Antigen detection is a promising field to aid in earlier diagnosis of Talaromyces with impressive progress in recent years [65,116,119,120,121]. A lateral flow immunochromatographic assay utilizing a monoclonal antibody, 4D1, conjugated with gold colloid as a signal generator and lined with T. marneffei cytoplasmic yeast antigen detected antigen in urine with a sensitivity of 87.9% and specificity of 100% in persons with confirmed T. marneffei infection by blood culture [64]. This assay was able to provide results in 20 min and did not require specialized equipment or skilled personnel [64]. Recently, a novel EIA using Mp1p antigen (a cell wall mannoprotein and important virulence factor for T. marneffei) has been developed [62,122,123]. In a large study of 372 HIV positive patients with culture proven (blood or other sterile body fluid) T. marneffei and 517 controls, the Mp1p EIA showed 86.3% sensitivity compared to 72.8% for blood culture [62]. Specificity for the EIA was 98.1% and time to test result was six hours versus 6.6 (± 3) days for blood culture [62]. Among 269 patients with paired urine and plasma samples tested by EIA, sensitivity increased to 88.8%, with a p value of <0.001 or 0.02 compared to plasma or urine alone [62]. These results will need to be duplicated in other populations, including immune suppressed persons without HIV but are obviously quite impressive. Although the test is not yet commercially available, a recent report describing two patients with HIV and talaromycosis diagnosed by the Mp1p EIA with negative blood cultures demonstrates the utility of the assay in concordance with the larger study results [124].

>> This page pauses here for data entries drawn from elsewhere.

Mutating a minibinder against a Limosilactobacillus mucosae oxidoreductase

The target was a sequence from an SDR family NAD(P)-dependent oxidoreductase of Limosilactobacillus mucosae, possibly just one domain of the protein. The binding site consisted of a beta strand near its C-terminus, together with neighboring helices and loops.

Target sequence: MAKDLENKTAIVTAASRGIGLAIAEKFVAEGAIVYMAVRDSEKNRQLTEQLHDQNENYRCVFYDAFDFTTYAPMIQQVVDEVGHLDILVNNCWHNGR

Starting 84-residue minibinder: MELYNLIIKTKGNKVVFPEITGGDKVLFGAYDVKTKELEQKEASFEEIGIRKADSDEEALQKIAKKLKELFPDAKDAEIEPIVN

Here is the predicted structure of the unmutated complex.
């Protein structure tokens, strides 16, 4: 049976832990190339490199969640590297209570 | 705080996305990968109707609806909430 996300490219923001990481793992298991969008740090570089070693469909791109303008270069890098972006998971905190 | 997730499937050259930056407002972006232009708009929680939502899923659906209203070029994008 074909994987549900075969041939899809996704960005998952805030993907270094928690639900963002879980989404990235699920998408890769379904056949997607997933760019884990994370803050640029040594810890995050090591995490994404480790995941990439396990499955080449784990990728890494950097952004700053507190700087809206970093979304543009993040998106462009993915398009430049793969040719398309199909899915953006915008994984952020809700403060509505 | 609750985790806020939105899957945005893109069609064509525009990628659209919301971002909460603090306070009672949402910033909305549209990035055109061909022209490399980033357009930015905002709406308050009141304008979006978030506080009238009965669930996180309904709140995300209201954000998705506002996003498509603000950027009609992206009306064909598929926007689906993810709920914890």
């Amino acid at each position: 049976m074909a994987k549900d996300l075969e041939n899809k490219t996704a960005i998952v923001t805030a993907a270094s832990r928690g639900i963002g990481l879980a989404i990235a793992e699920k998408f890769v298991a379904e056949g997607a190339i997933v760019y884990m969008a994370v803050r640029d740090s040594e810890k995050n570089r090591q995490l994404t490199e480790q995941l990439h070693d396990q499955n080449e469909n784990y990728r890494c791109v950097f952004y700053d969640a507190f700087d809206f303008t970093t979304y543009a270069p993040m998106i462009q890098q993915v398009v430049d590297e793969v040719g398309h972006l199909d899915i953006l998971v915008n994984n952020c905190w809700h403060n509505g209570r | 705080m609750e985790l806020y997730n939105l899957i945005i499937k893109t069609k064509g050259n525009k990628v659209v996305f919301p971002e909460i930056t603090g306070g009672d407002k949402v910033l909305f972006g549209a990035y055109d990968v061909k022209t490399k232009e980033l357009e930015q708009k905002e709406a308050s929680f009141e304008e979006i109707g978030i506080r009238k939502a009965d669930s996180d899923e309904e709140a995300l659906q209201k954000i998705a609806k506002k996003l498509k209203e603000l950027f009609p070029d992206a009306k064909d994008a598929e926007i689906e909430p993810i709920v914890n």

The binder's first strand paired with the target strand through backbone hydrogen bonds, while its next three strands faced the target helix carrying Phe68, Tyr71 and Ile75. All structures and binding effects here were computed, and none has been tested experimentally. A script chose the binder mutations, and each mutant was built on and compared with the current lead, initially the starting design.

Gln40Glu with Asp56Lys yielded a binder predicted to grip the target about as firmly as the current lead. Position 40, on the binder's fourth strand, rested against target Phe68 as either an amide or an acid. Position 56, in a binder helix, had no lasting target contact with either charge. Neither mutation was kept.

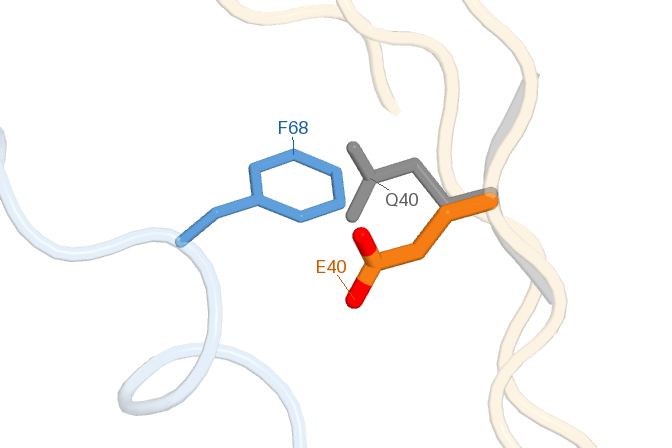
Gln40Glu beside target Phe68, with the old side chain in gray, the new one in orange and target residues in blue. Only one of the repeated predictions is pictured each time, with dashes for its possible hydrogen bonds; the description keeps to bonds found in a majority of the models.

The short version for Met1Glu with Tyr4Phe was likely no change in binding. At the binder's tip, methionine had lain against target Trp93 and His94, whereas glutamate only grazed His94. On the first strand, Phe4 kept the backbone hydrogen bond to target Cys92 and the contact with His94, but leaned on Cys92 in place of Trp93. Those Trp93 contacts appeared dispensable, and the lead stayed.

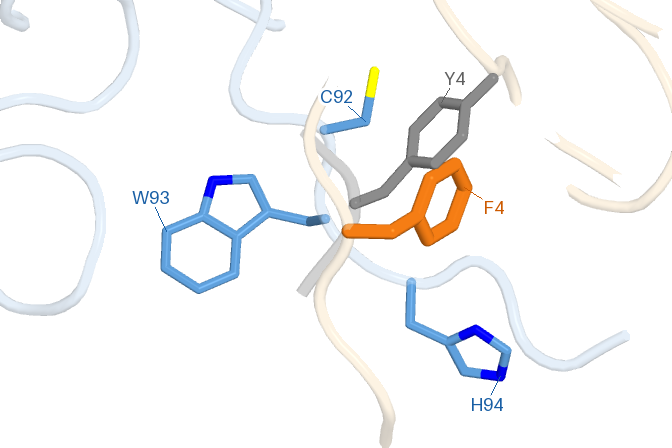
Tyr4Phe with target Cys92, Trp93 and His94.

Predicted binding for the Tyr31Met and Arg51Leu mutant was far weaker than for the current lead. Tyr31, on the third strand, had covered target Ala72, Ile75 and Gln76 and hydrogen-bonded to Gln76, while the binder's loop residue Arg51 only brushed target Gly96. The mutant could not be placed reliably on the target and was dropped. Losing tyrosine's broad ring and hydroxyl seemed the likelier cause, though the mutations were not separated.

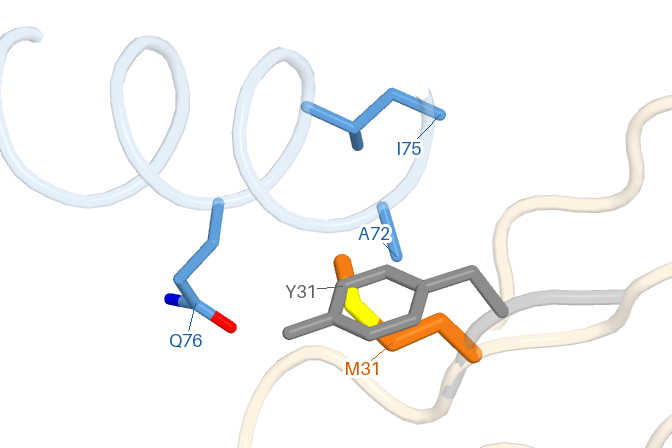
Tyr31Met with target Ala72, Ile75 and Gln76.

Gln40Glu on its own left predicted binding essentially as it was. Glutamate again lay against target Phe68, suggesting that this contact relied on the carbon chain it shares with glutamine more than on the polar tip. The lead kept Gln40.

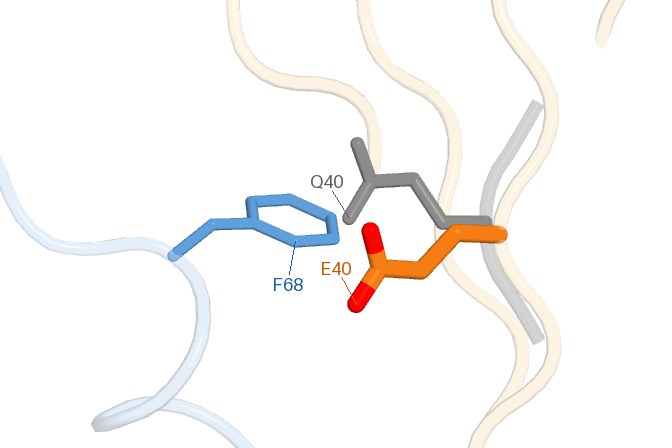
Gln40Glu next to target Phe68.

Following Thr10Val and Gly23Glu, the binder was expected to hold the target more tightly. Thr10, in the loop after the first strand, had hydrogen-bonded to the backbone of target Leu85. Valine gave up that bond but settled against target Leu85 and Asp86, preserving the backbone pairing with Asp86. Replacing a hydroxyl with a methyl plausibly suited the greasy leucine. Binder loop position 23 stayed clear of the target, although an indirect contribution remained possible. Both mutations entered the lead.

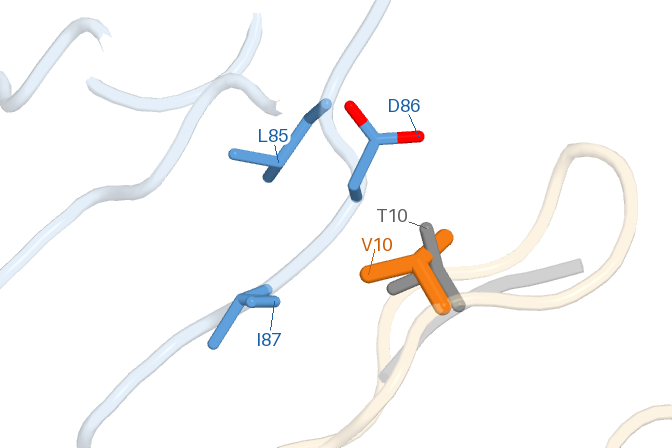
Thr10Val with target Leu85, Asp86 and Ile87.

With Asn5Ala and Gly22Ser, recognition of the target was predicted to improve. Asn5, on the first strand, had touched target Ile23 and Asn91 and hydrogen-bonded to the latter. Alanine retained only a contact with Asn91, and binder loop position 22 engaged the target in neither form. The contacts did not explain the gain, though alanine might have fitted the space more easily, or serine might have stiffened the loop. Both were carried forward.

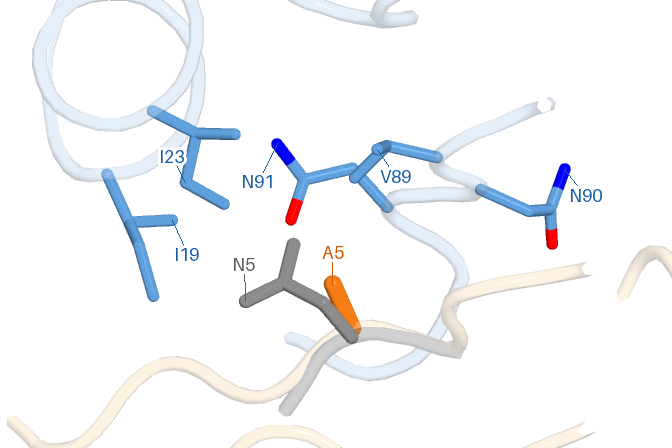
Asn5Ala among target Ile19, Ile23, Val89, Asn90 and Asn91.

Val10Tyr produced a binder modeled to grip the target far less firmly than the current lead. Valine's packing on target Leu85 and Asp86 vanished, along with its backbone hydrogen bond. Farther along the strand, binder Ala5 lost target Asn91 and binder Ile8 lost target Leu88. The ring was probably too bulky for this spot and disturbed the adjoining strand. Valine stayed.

Antibody assays have been developed for diagnosis for talaromycosis; however, their clinical utility has been limited by cross reactivity, varied sensitivity and specificity, and inability of patients within the most affected populations to form antibodies due to underlying immune deficits [65,115,116,120,125]. Several traditional PCR methodologies have shown promise to detect T. marneffei infection but are not commercially available and are limited by variable performance [126,127,128,129]. mNGS has been used to diagnose T. marneffei in a HIV negative patient with disseminated disease including skin, bone marrow, CSF, and BAL involvement but its performance characteristics for talaromycosis are unknown [130].

7. Conclusions

Diagnosis of pulmonary infections due to endemic fungi can be challenging, as they frequently mimic other diseases. The areas of endemicity for many of these fungi are expanding, with climate change likely playing a role—this further complicates rapid diagnosis as knowledge about these infections may not be as high outside of their traditional endemic areas. Diagnosis is frequently delayed which can lead to unnecessary antibiotic exposure, repeated hospitalizations, and increased morbidity and mortality. While diagnosis has traditionally relied on culture or visualization of fungi, time to test results with culture, and insensitivity of visualization tests can limit utility. Thus, combined approaches are often necessary and rapid diagnosis frequently relies on antigen testing, with antibody testing also having a role in some cases. Cross-reactivity is a common limitation for both antibody and antigen testing but varies by the specific test and fungus. Important advances in antigen testing for talaromycosis and histoplasmosis have occurred in recent years. Molecular testing including mNGS may have a role going forward, as may MALDI-TOF MS (for identification of culture isolates), however further studies and logistical streamlining will be needed before wider adoption can be a consideration. It is important for physicians to be aware of the pulmonary manifestations of endemic fungi, as well as the changing epidemiology for many of these infections. Despite advances in diagnostic testing, a test never sent is of zero utility. A physician’s knowledge is the first step in proper diagnosis of these infections and endemic mycoses should be considered among the causes of pulmonary infections, particularly when a patient with a putative diagnosis of bacterial pneumonia does not respond to antibacterial therapy.